[Marxism] George F. Kennan

Louis Proyect lnp3 at panix.com
Fri Mar 18 07:38:48 MST 2005

 From Policy Planning Study 23, written by George Kennan for the State
Department planning staff in 1948:

"we have about 50% of the world's wealth, but only 6.3% of its 
population....In this situation, we cannot fail to be the object of envy 
and resentment. Our real task in the coming period is to devise a pattern 
of relationships which will permit us to maintain this position of 
disparity....To do so, we will have to dispense with all sentimentality and 
day-dreaming; and our attention will have to be concentrated everywhere on 
our immediate national objectives....We should cease to talk about vague 
and...unreal objectives such as human rights, the raising of the living 
standards, and democratization. The day is not far off when we are going to 
have to deal in straight power concepts. The less we are then hampered by 
idealistic slogans, the better."

NY Times, March 18, 2005
George F. Kennan Dies at 101; Leading Strategist of Cold War

George F. Kennan, the American diplomat who did more than any other envoy 
of his generation to shape United States policy during the cold war, died 
on Thursday night in Princeton, N.J. He was 101.

Mr. Kennan was the man to whom the White House and the Pentagon turned when 
they sought to understand the Soviet Union after World War II. He conceived 
the cold-war policy of containment, the idea that the United States should 
stop the global spread of Communism by diplomacy, politics, and covert 
action - by any means short of war.


As the State Department's first policy planning chief in the late 1940's, 
serving Secretary of State George C. Marshall, Mr. Kennan was an 
intellectual architect of the Marshall Plan, which sent billions of dollars 
of American aid to nations devastated by World War II. At the same time, he 
conceived a secret "political warfare" unit that aimed to roll back 
Communism, not merely contain it. His brainchild became the 
covert-operations directorate of the Central Intelligence Agency.

Though Mr. Kennan left the foreign service more than half a century ago, he 
continued to be a leading thinker in international affairs until his death. 
Since the 1950's he had been associated with the Institute for Advanced 
Study in Princeton, where he was most recently a professor emeritus.

By the end of his long, productive life, Mr. Kennan had become a phenomenon 
in international affairs, with seminars held and books written to debate 
and analyze his extraordinary influence on American policy during the cold 
war. He was the author of 17 books, two of them Pulitzer Prize-winners, and 
countless articles in leading journals.

His writing, from classified cables to memoirs, was the force that made him 
"the nearest thing to a legend that this country's diplomatic service has 
ever produced," in the words of the historian Ronald Steel.

"He'll be remembered as a diplomatist and a grand strategist," said John 
Lewis Gaddis, a leading historian of the cold war, who is preparing a 
biography of Mr.
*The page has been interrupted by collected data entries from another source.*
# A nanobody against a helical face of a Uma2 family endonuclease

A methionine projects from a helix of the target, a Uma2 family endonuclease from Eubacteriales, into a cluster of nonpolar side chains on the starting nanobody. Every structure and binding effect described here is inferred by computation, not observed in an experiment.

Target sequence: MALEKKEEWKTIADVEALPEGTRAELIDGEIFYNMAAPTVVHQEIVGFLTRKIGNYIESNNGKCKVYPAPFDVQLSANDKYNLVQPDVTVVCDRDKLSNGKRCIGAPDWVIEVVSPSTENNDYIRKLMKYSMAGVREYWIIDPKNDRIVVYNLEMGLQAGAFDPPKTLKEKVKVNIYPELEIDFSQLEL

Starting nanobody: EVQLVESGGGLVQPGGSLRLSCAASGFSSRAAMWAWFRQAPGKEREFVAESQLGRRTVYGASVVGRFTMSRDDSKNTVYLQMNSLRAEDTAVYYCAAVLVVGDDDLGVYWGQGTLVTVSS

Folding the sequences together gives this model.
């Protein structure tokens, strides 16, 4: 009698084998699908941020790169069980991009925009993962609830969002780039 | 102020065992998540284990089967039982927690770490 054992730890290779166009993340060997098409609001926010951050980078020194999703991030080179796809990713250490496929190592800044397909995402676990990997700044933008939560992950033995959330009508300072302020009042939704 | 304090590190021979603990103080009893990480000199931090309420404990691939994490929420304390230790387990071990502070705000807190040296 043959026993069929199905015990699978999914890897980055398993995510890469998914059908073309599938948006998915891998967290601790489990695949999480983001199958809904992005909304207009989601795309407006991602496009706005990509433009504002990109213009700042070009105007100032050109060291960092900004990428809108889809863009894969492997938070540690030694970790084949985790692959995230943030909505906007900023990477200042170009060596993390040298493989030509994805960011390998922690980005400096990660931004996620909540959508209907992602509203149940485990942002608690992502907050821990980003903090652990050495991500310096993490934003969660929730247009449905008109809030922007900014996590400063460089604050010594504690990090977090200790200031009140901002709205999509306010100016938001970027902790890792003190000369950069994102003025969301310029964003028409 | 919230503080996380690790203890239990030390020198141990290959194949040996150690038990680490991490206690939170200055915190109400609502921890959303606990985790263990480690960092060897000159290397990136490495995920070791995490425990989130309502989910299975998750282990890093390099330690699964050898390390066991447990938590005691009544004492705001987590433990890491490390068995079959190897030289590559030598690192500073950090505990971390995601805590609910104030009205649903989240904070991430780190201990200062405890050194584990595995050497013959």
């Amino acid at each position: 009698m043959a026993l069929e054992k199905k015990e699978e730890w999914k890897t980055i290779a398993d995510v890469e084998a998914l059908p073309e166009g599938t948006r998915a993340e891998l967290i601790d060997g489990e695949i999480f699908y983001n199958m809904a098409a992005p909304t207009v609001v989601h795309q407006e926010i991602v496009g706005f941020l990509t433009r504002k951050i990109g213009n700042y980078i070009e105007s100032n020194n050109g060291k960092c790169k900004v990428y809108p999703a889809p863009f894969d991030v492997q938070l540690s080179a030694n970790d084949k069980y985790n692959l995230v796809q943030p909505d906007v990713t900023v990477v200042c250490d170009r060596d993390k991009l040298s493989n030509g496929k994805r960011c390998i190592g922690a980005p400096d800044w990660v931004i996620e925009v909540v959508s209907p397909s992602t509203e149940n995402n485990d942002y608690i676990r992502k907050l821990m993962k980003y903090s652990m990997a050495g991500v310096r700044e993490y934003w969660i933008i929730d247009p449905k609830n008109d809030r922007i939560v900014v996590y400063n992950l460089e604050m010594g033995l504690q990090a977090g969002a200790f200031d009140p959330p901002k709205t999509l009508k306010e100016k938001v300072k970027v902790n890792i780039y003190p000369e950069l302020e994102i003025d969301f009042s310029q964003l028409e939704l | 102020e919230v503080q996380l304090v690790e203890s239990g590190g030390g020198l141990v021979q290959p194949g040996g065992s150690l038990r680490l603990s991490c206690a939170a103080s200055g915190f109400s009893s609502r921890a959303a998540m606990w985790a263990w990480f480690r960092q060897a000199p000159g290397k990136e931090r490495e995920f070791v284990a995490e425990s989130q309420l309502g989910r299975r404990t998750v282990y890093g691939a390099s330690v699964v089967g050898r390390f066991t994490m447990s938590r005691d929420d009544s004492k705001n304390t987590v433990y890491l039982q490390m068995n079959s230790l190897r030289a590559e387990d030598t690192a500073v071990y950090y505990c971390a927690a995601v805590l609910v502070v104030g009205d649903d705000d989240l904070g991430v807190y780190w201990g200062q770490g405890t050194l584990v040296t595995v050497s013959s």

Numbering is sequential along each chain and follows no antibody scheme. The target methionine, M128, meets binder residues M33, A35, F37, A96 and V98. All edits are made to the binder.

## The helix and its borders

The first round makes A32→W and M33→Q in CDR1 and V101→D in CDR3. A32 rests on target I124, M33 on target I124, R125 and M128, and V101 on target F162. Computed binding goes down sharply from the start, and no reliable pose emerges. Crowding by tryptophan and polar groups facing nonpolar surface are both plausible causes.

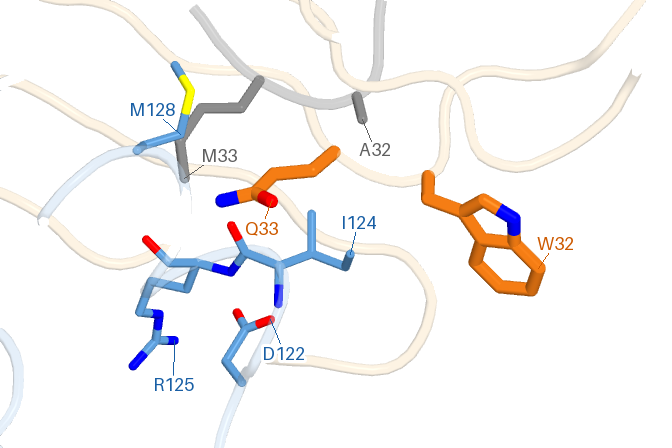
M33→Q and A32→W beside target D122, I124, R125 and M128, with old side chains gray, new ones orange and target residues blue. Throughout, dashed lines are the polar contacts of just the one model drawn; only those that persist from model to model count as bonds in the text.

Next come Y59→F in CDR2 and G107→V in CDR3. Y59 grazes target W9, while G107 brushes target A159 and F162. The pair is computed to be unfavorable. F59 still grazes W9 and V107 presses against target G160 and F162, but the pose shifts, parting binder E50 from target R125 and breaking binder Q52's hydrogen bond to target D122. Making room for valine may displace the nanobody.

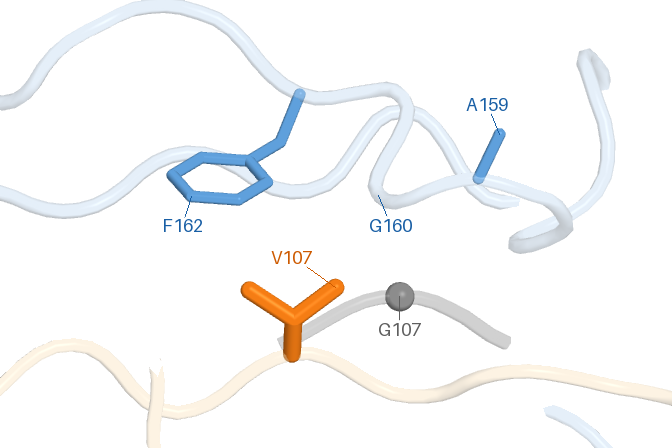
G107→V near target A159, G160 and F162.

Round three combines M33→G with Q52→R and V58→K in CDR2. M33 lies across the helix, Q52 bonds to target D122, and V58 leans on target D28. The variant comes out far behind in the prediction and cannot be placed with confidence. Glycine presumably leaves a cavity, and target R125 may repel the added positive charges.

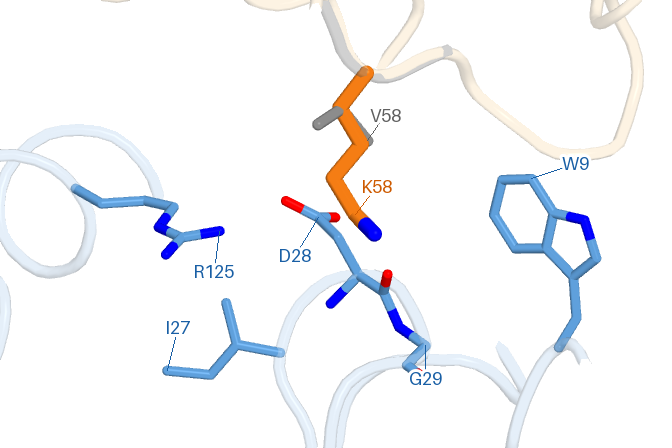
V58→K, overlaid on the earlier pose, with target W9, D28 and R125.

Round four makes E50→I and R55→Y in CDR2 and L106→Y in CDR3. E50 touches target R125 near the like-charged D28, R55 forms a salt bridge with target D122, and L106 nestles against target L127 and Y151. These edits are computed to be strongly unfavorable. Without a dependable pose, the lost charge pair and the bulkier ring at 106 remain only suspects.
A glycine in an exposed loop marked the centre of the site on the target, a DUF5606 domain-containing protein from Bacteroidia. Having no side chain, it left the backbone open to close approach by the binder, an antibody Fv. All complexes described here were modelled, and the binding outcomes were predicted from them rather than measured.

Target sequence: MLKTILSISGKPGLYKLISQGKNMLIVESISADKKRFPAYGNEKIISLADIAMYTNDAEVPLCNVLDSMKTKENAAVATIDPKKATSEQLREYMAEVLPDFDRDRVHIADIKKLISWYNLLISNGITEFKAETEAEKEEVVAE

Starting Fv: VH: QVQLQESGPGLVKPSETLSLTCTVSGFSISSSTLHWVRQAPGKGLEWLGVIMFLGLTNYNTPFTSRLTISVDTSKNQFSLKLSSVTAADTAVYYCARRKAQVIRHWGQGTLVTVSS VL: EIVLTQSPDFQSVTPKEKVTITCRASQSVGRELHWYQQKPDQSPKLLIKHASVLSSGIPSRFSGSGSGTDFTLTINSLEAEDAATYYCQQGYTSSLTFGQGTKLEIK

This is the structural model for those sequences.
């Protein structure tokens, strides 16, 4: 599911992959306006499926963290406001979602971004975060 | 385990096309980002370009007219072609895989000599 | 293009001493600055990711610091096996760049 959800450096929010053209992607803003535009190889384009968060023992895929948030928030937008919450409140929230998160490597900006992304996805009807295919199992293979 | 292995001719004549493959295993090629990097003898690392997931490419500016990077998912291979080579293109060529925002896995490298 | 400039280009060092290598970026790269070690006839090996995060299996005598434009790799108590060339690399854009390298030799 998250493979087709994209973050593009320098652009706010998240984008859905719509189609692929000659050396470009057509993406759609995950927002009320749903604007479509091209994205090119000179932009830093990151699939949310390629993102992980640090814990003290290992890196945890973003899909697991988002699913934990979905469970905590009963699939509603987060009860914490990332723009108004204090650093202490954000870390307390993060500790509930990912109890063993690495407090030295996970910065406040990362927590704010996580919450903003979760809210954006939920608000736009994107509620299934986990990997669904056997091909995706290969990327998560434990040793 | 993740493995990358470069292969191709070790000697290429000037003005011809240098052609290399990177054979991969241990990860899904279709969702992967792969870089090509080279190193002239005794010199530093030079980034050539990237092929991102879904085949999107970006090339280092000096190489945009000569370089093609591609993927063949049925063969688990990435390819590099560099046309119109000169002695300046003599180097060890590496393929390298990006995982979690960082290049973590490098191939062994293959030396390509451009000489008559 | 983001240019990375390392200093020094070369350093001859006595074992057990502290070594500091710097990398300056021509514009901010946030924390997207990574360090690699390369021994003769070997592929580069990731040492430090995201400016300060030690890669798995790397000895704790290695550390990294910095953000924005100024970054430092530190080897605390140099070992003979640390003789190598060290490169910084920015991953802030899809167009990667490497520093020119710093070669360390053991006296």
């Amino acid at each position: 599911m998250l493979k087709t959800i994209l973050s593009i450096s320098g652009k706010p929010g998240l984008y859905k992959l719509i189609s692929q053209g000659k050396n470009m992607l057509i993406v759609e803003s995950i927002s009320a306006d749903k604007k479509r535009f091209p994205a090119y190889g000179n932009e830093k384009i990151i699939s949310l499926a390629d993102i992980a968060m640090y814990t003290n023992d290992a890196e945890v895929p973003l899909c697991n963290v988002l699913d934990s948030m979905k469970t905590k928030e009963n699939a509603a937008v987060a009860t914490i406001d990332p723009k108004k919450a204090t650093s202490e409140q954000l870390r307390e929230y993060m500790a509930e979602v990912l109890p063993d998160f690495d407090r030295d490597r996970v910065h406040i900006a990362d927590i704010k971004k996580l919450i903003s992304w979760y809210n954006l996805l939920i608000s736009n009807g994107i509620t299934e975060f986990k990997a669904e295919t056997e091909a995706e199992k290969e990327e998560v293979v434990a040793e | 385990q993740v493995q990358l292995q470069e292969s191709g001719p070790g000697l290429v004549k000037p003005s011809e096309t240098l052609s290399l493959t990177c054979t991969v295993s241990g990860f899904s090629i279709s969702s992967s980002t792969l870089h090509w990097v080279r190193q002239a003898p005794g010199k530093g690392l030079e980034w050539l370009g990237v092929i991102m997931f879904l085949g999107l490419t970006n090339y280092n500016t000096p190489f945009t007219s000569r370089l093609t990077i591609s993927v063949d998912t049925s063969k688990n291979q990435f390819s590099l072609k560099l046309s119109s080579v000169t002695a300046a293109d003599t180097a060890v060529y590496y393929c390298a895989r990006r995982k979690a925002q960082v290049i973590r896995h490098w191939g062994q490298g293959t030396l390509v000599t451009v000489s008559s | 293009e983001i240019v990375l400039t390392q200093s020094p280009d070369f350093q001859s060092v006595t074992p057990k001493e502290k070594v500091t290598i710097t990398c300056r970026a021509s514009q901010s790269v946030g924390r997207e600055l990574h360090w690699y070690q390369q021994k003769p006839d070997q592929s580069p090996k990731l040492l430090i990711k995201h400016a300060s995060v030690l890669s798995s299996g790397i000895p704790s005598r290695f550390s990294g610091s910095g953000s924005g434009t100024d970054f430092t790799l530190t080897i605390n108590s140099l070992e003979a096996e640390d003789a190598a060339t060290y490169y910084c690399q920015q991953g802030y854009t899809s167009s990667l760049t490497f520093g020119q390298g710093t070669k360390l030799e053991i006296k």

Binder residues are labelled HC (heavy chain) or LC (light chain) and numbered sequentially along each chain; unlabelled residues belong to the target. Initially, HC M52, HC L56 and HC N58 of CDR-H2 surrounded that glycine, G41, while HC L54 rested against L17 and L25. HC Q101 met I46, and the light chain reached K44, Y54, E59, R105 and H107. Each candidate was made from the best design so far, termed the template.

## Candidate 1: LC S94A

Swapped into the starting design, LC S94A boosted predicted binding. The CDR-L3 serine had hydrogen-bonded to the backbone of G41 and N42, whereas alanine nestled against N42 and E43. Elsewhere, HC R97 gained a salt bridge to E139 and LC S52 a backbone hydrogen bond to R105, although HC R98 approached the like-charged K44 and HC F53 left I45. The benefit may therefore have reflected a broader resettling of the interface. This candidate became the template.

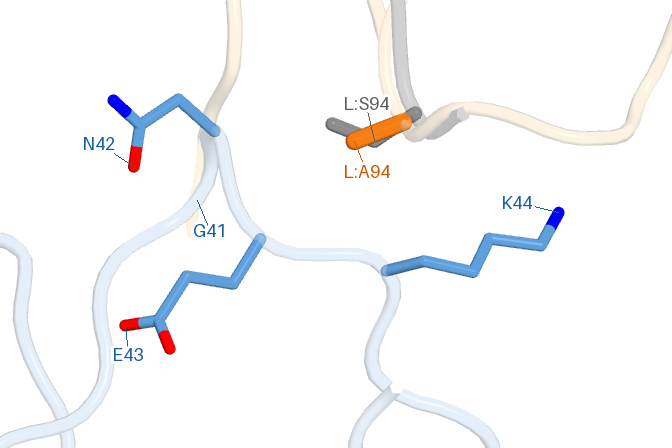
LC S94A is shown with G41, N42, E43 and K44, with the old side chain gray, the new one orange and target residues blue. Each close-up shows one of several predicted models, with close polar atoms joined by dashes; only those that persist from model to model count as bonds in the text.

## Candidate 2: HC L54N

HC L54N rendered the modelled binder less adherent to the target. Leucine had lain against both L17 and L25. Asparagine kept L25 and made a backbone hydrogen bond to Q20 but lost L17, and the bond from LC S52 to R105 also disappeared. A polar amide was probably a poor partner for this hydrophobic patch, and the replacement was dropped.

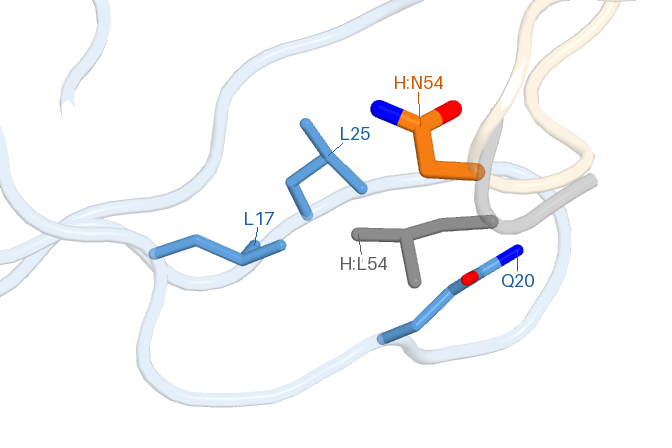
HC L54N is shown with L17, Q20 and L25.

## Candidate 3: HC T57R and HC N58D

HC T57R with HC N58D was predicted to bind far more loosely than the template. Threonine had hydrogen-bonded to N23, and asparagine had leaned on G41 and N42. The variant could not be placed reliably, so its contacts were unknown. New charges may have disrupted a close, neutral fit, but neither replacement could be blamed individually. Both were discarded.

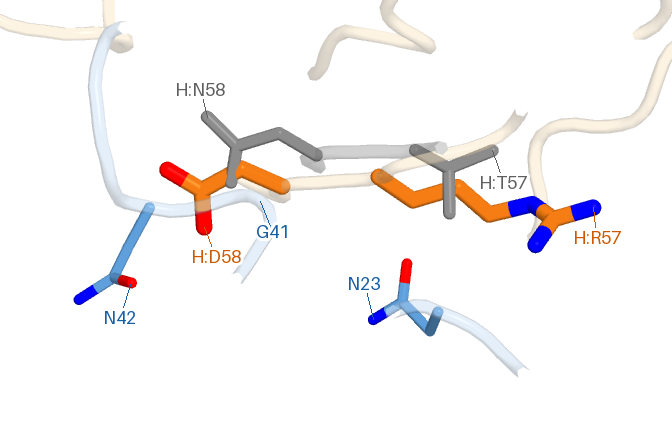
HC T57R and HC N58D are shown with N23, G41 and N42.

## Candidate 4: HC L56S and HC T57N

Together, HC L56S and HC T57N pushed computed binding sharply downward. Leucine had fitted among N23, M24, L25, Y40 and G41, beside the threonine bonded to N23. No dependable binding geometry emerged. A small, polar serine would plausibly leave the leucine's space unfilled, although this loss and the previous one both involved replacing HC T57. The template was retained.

Kennan. "But he saw himself as a literary figure. He would 
have loved to have been a poet, a novelist."

Morton H. Halperin, who was chief of policy planning during the Clinton 
administration, said Mr. Kennan "set a standard that all his successors 
have sought to follow."

Mr. Halperin said Mr. Kennan understood the need to talk truth to power no 
matter how unpopular, and made clear his belief that containment was 
primarily a political and diplomatic policy rather than a military one. 
"His career since is clear proof that no matter how important the role of 
the policy planning director, a private citizen can have an even greater 
impact with the strength of his ideas."